* [PROMPT]
The answer should match the entries that follow exactly, except that no image appears in it.

**** DATA SUPPLIED ****

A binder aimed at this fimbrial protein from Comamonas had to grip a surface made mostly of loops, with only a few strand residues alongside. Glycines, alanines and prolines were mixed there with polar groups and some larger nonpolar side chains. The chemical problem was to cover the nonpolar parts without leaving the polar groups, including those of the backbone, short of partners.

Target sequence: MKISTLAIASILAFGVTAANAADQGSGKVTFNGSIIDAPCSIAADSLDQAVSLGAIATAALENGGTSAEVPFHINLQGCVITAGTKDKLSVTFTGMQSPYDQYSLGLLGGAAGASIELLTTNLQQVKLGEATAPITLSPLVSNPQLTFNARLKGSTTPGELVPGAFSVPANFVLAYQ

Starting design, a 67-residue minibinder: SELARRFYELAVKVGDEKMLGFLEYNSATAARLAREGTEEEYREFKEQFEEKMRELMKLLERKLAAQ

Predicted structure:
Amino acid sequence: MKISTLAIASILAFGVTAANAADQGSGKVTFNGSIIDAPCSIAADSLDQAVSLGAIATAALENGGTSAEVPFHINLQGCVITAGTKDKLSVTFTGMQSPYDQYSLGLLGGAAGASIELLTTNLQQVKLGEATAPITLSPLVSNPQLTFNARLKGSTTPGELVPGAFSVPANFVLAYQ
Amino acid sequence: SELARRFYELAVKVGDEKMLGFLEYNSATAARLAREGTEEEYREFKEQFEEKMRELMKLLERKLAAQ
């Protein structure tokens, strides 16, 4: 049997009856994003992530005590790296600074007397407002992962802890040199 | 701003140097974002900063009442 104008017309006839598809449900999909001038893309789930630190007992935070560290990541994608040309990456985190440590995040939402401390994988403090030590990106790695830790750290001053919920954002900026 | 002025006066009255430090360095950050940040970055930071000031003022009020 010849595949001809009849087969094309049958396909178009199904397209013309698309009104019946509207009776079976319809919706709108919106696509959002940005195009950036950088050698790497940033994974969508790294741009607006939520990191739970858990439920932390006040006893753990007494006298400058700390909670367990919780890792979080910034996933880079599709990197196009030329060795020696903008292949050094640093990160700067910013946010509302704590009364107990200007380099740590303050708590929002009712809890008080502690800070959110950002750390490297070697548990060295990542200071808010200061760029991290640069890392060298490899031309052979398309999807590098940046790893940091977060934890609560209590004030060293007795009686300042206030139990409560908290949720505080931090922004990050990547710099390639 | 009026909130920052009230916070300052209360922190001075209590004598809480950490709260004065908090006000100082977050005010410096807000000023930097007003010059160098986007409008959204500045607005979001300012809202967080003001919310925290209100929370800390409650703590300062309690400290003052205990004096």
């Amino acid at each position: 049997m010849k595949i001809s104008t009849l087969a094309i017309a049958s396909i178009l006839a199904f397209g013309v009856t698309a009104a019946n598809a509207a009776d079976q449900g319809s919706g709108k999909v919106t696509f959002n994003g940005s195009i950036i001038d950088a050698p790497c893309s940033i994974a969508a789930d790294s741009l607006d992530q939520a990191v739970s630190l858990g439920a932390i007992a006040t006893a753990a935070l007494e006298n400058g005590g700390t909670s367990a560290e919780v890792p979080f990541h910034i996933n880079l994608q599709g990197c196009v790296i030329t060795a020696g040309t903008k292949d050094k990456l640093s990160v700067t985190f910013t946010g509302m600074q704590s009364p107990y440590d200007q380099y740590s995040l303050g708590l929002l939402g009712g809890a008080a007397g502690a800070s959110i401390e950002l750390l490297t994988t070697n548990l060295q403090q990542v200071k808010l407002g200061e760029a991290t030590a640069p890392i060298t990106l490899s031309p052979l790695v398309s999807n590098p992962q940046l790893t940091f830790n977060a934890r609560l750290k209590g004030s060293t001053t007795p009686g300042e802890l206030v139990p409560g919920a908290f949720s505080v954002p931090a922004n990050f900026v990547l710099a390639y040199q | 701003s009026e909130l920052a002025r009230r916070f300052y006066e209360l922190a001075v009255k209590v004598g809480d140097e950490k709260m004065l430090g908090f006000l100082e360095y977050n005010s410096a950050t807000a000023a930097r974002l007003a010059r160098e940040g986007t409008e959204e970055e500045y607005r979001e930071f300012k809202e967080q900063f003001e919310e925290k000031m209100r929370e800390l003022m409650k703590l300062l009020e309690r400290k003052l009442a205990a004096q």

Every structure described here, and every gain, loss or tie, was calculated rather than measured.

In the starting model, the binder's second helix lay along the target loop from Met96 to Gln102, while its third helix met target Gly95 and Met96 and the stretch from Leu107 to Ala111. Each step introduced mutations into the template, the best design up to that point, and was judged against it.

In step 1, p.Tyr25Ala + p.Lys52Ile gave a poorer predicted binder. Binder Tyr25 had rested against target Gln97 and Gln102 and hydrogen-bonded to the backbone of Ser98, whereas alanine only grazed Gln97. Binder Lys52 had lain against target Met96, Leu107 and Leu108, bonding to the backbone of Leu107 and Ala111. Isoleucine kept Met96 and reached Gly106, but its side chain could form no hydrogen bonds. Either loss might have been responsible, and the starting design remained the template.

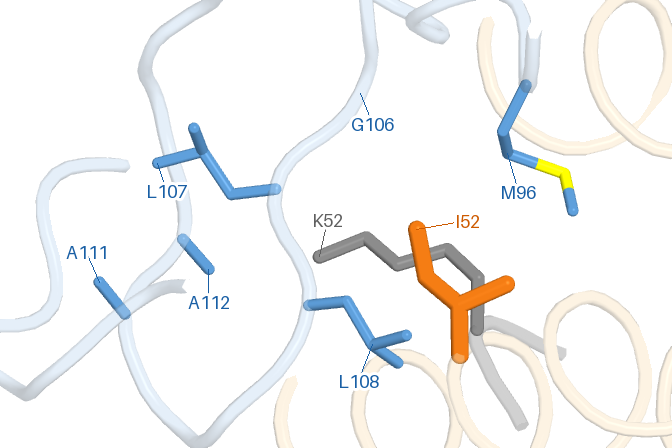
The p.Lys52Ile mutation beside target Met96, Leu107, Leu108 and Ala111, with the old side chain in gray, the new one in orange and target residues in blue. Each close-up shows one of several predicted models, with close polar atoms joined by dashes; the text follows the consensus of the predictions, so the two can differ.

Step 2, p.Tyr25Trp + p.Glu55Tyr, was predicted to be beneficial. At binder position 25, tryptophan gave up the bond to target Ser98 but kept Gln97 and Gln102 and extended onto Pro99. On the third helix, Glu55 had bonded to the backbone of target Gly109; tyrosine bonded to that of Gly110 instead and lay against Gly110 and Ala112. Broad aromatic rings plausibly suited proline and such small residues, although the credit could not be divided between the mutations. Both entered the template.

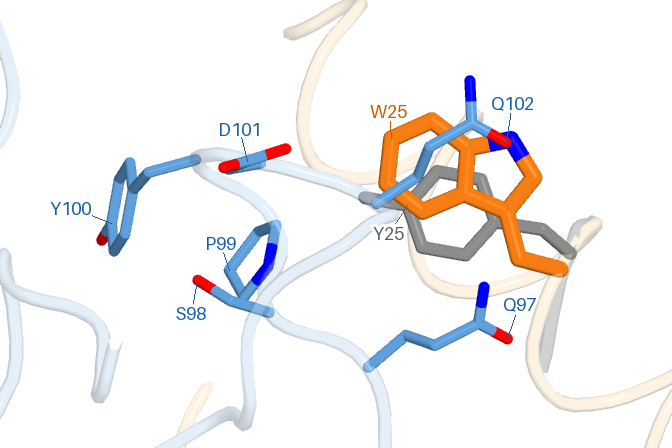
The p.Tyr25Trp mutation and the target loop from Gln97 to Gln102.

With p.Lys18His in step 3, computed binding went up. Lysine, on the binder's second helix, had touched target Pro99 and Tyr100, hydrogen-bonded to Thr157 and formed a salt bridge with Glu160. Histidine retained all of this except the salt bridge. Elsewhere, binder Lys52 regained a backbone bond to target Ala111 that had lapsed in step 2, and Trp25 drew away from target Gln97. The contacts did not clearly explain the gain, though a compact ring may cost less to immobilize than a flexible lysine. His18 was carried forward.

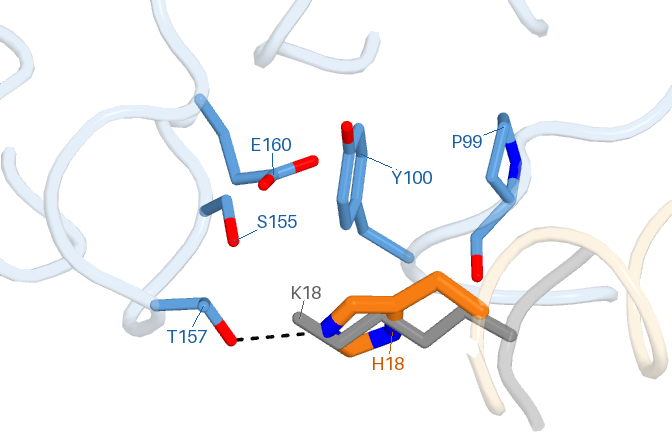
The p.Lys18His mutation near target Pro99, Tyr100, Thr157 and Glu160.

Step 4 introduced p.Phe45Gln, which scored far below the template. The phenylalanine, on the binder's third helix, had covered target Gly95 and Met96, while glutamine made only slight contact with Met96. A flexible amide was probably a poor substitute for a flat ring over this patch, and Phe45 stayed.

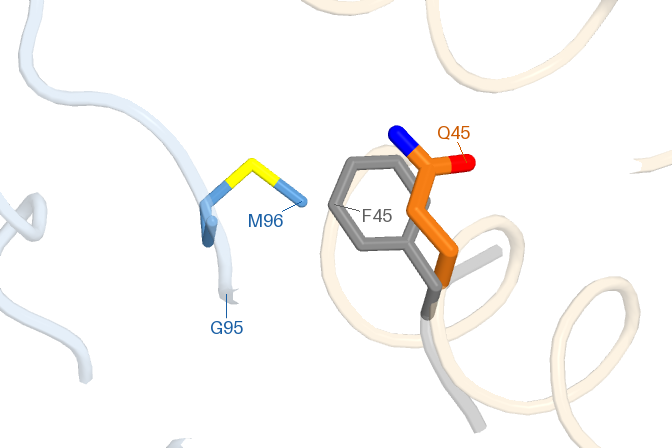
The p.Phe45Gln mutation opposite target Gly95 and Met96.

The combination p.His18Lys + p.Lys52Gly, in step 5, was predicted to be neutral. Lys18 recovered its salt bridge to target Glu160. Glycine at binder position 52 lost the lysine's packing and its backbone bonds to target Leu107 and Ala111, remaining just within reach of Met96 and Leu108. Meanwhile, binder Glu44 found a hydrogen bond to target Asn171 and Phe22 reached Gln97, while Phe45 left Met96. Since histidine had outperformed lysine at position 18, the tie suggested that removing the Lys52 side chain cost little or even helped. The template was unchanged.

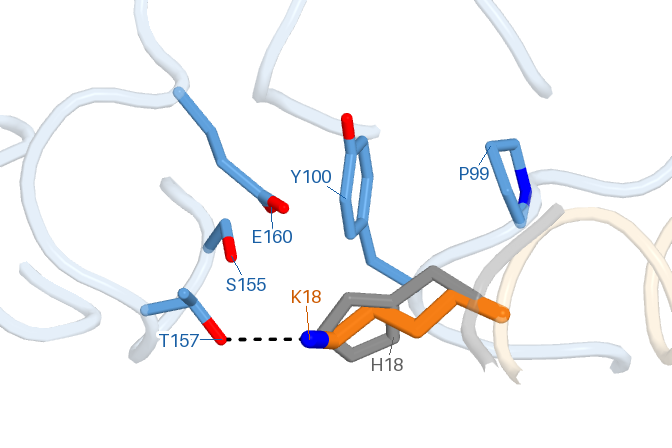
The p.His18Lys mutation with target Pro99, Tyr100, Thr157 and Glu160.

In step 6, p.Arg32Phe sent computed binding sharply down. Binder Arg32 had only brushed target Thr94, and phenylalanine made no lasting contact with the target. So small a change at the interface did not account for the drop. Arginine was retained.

****

* [WRITTEN SOLUTION]
A binder aimed at this fimbrial protein from Comamonas had to grip a surface made mostly of loops, with only a few strand residues alongside. Glycines, alanines and prolines were mixed there with polar groups and some larger nonpolar side chains. The chemical problem was to cover the nonpolar parts without leaving the polar groups, including those of the backbone, short of partners.

Target sequence: MKISTLAIASILAFGVTAANAADQGSGKVTFNGSIIDAPCSIAADSLDQAVSLGAIATAALENGGTSAEVPFHINLQGCVITAGTKDKLSVTFTGMQSPYDQYSLGLLGGAAGASIELLTTNLQQVKLGEATAPITLSPLVSNPQLTFNARLKGSTTPGELVPGAFSVPANFVLAYQ

Starting design, a 67-residue minibinder: SELARRFYELAVKVGDEKMLGFLEYNSATAARLAREGTEEEYREFKEQFEEKMRELMKLLERKLAAQ

Predicted structure:
Amino acid sequence: MKISTLAIASILAFGVTAANAADQGSGKVTFNGSIIDAPCSIAADSLDQAVSLGAIATAALENGGTSAEVPFHINLQGCVITAGTKDKLSVTFTGMQSPYDQYSLGLLGGAAGASIELLTTNLQQVKLGEATAPITLSPLVSNPQLTFNARLKGSTTPGELVPGAFSVPANFVLAYQ
Amino acid sequence: SELARRFYELAVKVGDEKMLGFLEYNSATAARLAREGTEEEYREFKEQFEEKMRELMKLLERKLAAQ
């Protein structure tokens, strides 16, 4: 049997009856994003992530005590790296600074007397407002992962802890040199 | 701003140097974002900063009442 104008017309006839598809449900999909001038893309789930630190007992935070560290990541994608040309990456985190440590995040939402401390994988403090030590990106790695830790750290001053919920954002900026 | 002025006066009255430090360095950050940040970055930071000031003022009020 010849595949001809009849087969094309049958396909178009199904397209013309698309009104019946509207009776079976319809919706709108919106696509959002940005195009950036950088050698790497940033994974969508790294741009607006939520990191739970858990439920932390006040006893753990007494006298400058700390909670367990919780890792979080910034996933880079599709990197196009030329060795020696903008292949050094640093990160700067910013946010509302704590009364107990200007380099740590303050708590929002009712809890008080502690800070959110950002750390490297070697548990060295990542200071808010200061760029991290640069890392060298490899031309052979398309999807590098940046790893940091977060934890609560209590004030060293007795009686300042206030139990409560908290949720505080931090922004990050990547710099390639 | 009026909130920052009230916070300052209360922190001075209590004598809480950490709260004065908090006000100082977050005010410096807000000023930097007003010059160098986007409008959204500045607005979001300012809202967080003001919310925290209100929370800390409650703590300062309690400290003052205990004096």
């Amino acid at each position: 049997m010849k595949i001809s104008t009849l087969a094309i017309a049958s396909i178009l006839a199904f397209g013309v009856t698309a009104a019946n598809a509207a009776d079976q449900g319809s919706g709108k999909v919106t696509f959002n994003g940005s195009i950036i001038d950088a050698p790497c893309s940033i994974a969508a789930d790294s741009l607006d992530q939520a990191v739970s630190l858990g439920a932390i007992a006040t006893a753990a935070l007494e006298n400058g005590g700390t909670s367990a560290e919780v890792p979080f990541h910034i996933n880079l994608q599709g990197c196009v790296i030329t060795a020696g040309t903008k292949d050094k990456l640093s990160v700067t985190f910013t946010g509302m600074q704590s009364p107990y440590d200007q380099y740590s995040l303050g708590l929002l939402g009712g809890a008080a007397g502690a800070s959110i401390e950002l750390l490297t994988t070697n548990l060295q403090q990542v200071k808010l407002g200061e760029a991290t030590a640069p890392i060298t990106l490899s031309p052979l790695v398309s999807n590098p992962q940046l790893t940091f830790n977060a934890r609560l750290k209590g004030s060293t001053t007795p009686g300042e802890l206030v139990p409560g919920a908290f949720s505080v954002p931090a922004n990050f900026v990547l710099a390639y040199q | 701003s009026e909130l920052a002025r009230r916070f300052y006066e209360l922190a001075v009255k209590v004598g809480d140097e950490k709260m004065l430090g908090f006000l100082e360095y977050n005010s410096a950050t807000a000023a930097r974002l007003a010059r160098e940040g986007t409008e959204e970055e500045y607005r979001e930071f300012k809202e967080q900063f003001e919310e925290k000031m209100r929370e800390l003022m409650k703590l300062l009020e309690r400290k003052l009442a205990a004096q």

Every structure described here, and every gain, loss or tie, was calculated rather than measured.

In the starting model, the binder's second helix lay along the target loop from Met96 to Gln102, while its third helix met target Gly95 and Met96 and the stretch from Leu107 to Ala111. Each step introduced mutations into the template, the best design up to that point, and was judged against it.

In step 1, p.Tyr25Ala + p.Lys52Ile gave a poorer predicted binder. Binder Tyr25 had rested against target Gln97 and Gln102 and hydrogen-bonded to the backbone of Ser98, whereas alanine only grazed Gln97. Binder Lys52 had lain against target Met96, Leu107 and Leu108, bonding to the backbone of Leu107 and Ala111. Isoleucine kept Met96 and reached Gly106, but its side chain could form no hydrogen bonds. Either loss might have been responsible, and the starting design remained the template.

The p.Lys52Ile mutation beside target Met96, Leu107, Leu108 and Ala111, with the old side chain in gray, the new one in orange and target residues in blue. Each close-up shows one of several predicted models, with close polar atoms joined by dashes; the text follows the consensus of the predictions, so the two can differ.

Step 2, p.Tyr25Trp + p.Glu55Tyr, was predicted to be beneficial. At binder position 25, tryptophan gave up the bond to target Ser98 but kept Gln97 and Gln102 and extended onto Pro99. On the third helix, Glu55 had bonded to the backbone of target Gly109; tyrosine bonded to that of Gly110 instead and lay against Gly110 and Ala112. Broad aromatic rings plausibly suited proline and such small residues, although the credit could not be divided between the mutations. Both entered the template.

The p.Tyr25Trp mutation and the target loop from Gln97 to Gln102.

With p.Lys18His in step 3, computed binding went up. Lysine, on the binder's second helix, had touched target Pro99 and Tyr100, hydrogen-bonded to Thr157 and formed a salt bridge with Glu160. Histidine retained all of this except the salt bridge. Elsewhere, binder Lys52 regained a backbone bond to target Ala111 that had lapsed in step 2, and Trp25 drew away from target Gln97. The contacts did not clearly explain the gain, though a compact ring may cost less to immobilize than a flexible lysine. His18 was carried forward.

The p.Lys18His mutation near target Pro99, Tyr100, Thr157 and Glu160.

Step 4 introduced p.Phe45Gln, which scored far below the template. The phenylalanine, on the binder's third helix, had covered target Gly95 and Met96, while glutamine made only slight contact with Met96. A flexible amide was probably a poor substitute for a flat ring over this patch, and Phe45 stayed.

The p.Phe45Gln mutation opposite target Gly95 and Met96.

The combination p.His18Lys + p.Lys52Gly, in step 5, was predicted to be neutral. Lys18 recovered its salt bridge to target Glu160. Glycine at binder position 52 lost the lysine's packing and its backbone bonds to target Leu107 and Ala111, remaining just within reach of Met96 and Leu108. Meanwhile, binder Glu44 found a hydrogen bond to target Asn171 and Phe22 reached Gln97, while Phe45 left Met96. Since histidine had outperformed lysine at position 18, the tie suggested that removing the Lys52 side chain cost little or even helped. The template was unchanged.

The p.His18Lys mutation with target Pro99, Tyr100, Thr157 and Glu160.

In step 6, p.Arg32Phe sent computed binding sharply down. Binder Arg32 had only brushed target Thr94, and phenylalanine made no lasting contact with the target. So small a change at the interface did not account for the drop. Arginine was retained.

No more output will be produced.